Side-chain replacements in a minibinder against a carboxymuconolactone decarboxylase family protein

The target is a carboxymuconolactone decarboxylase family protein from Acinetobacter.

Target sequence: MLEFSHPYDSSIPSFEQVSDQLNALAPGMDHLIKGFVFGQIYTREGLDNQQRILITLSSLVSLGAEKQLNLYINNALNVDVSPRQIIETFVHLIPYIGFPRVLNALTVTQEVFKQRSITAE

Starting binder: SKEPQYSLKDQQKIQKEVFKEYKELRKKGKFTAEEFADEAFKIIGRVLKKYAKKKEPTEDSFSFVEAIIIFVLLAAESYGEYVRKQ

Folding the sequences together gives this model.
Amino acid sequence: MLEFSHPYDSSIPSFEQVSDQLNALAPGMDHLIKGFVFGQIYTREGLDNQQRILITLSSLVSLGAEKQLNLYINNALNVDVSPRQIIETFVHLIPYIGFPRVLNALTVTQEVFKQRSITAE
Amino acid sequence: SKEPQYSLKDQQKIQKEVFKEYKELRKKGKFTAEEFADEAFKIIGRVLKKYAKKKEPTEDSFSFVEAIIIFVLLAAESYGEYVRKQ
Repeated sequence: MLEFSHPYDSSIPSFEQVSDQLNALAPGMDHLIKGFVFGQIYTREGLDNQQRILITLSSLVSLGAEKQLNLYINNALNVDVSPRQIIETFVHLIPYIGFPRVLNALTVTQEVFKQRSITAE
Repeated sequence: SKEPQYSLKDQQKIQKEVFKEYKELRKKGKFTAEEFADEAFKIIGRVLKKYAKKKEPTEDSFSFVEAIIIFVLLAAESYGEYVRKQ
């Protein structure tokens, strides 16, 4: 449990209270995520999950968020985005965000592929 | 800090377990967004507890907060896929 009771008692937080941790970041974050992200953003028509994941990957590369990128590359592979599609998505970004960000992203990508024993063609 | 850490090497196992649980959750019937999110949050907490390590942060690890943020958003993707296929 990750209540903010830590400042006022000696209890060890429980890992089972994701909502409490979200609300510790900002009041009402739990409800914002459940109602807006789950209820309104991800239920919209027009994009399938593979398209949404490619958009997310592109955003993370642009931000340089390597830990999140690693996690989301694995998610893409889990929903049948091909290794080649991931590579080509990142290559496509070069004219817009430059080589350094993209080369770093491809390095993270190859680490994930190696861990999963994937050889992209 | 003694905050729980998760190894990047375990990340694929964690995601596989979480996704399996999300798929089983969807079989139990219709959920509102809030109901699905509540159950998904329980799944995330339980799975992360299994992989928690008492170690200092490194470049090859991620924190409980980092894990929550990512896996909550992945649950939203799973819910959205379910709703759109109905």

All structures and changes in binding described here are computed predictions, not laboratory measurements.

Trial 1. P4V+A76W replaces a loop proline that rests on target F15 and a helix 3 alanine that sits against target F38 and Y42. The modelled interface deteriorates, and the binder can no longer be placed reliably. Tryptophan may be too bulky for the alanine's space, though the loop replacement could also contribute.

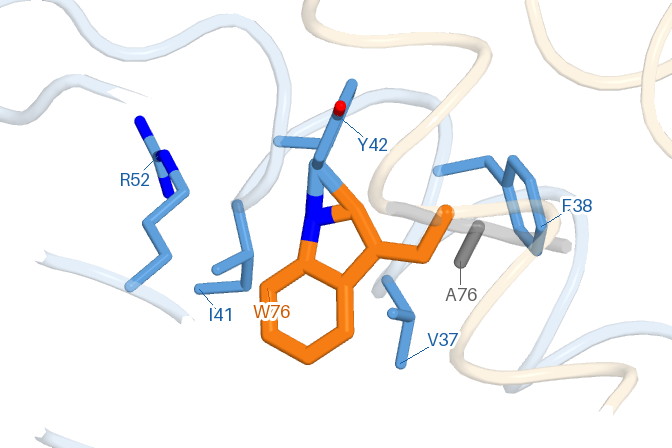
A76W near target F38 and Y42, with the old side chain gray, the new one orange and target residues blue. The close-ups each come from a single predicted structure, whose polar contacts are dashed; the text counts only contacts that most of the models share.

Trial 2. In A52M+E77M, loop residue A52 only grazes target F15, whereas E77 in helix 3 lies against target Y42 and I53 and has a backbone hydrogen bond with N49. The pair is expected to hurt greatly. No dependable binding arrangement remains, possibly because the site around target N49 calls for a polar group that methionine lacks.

----

◆ **WORK INSTRUCTION**
Each record above needs to be transcribed word for word, with its pictures omitted.

◆ **THE ANSWER**
Side-chain replacements in a minibinder against a carboxymuconolactone decarboxylase family protein

The target is a carboxymuconolactone decarboxylase family protein from Acinetobacter.

Target sequence: MLEFSHPYDSSIPSFEQVSDQLNALAPGMDHLIKGFVFGQIYTREGLDNQQRILITLSSLVSLGAEKQLNLYINNALNVDVSPRQIIETFVHLIPYIGFPRVLNALTVTQEVFKQRSITAE

Starting binder: SKEPQYSLKDQQKIQKEVFKEYKELRKKGKFTAEEFADEAFKIIGRVLKKYAKKKEPTEDSFSFVEAIIIFVLLAAESYGEYVRKQ

Folding the sequences together gives this model.
Amino acid sequence: MLEFSHPYDSSIPSFEQVSDQLNALAPGMDHLIKGFVFGQIYTREGLDNQQRILITLSSLVSLGAEKQLNLYINNALNVDVSPRQIIETFVHLIPYIGFPRVLNALTVTQEVFKQRSITAE
Amino acid sequence: SKEPQYSLKDQQKIQKEVFKEYKELRKKGKFTAEEFADEAFKIIGRVLKKYAKKKEPTEDSFSFVEAIIIFVLLAAESYGEYVRKQ
Repeated sequence: MLEFSHPYDSSIPSFEQVSDQLNALAPGMDHLIKGFVFGQIYTREGLDNQQRILITLSSLVSLGAEKQLNLYINNALNVDVSPRQIIETFVHLIPYIGFPRVLNALTVTQEVFKQRSITAE
Repeated sequence: SKEPQYSLKDQQKIQKEVFKEYKELRKKGKFTAEEFADEAFKIIGRVLKKYAKKKEPTEDSFSFVEAIIIFVLLAAESYGEYVRKQ
């Protein structure tokens, strides 16, 4: 449990209270995520999950968020985005965000592929 | 800090377990967004507890907060896929 009771008692937080941790970041974050992200953003028509994941990957590369990128590359592979599609998505970004960000992203990508024993063609 | 850490090497196992649980959750019937999110949050907490390590942060690890943020958003993707296929 990750209540903010830590400042006022000696209890060890429980890992089972994701909502409490979200609300510790900002009041009402739990409800914002459940109602807006789950209820309104991800239920919209027009994009399938593979398209949404490619958009997310592109955003993370642009931000340089390597830990999140690693996690989301694995998610893409889990929903049948091909290794080649991931590579080509990142290559496509070069004219817009430059080589350094993209080369770093491809390095993270190859680490994930190696861990999963994937050889992209 | 003694905050729980998760190894990047375990990340694929964690995601596989979480996704399996999300798929089983969807079989139990219709959920509102809030109901699905509540159950998904329980799944995330339980799975992360299994992989928690008492170690200092490194470049090859991620924190409980980092894990929550990512896996909550992945649950939203799973819910959205379910709703759109109905």

All structures and changes in binding described here are computed predictions, not laboratory measurements.

Trial 1. P4V+A76W replaces a loop proline that rests on target F15 and a helix 3 alanine that sits against target F38 and Y42. The modelled interface deteriorates, and the binder can no longer be placed reliably. Tryptophan may be too bulky for the alanine's space, though the loop replacement could also contribute.

A76W near target F38 and Y42, with the old side chain gray, the new one orange and target residues blue. The close-ups each come from a single predicted structure, whose polar contacts are dashed; the text counts only contacts that most of the models share.

Trial 2. In A52M+E77M, loop residue A52 only grazes target F15, whereas E77 in helix 3 lies against target Y42 and I53 and has a backbone hydrogen bond with N49. The pair is expected to hurt greatly. No dependable binding arrangement remains, possibly because the site around target N49 calls for a polar group that methionine lacks.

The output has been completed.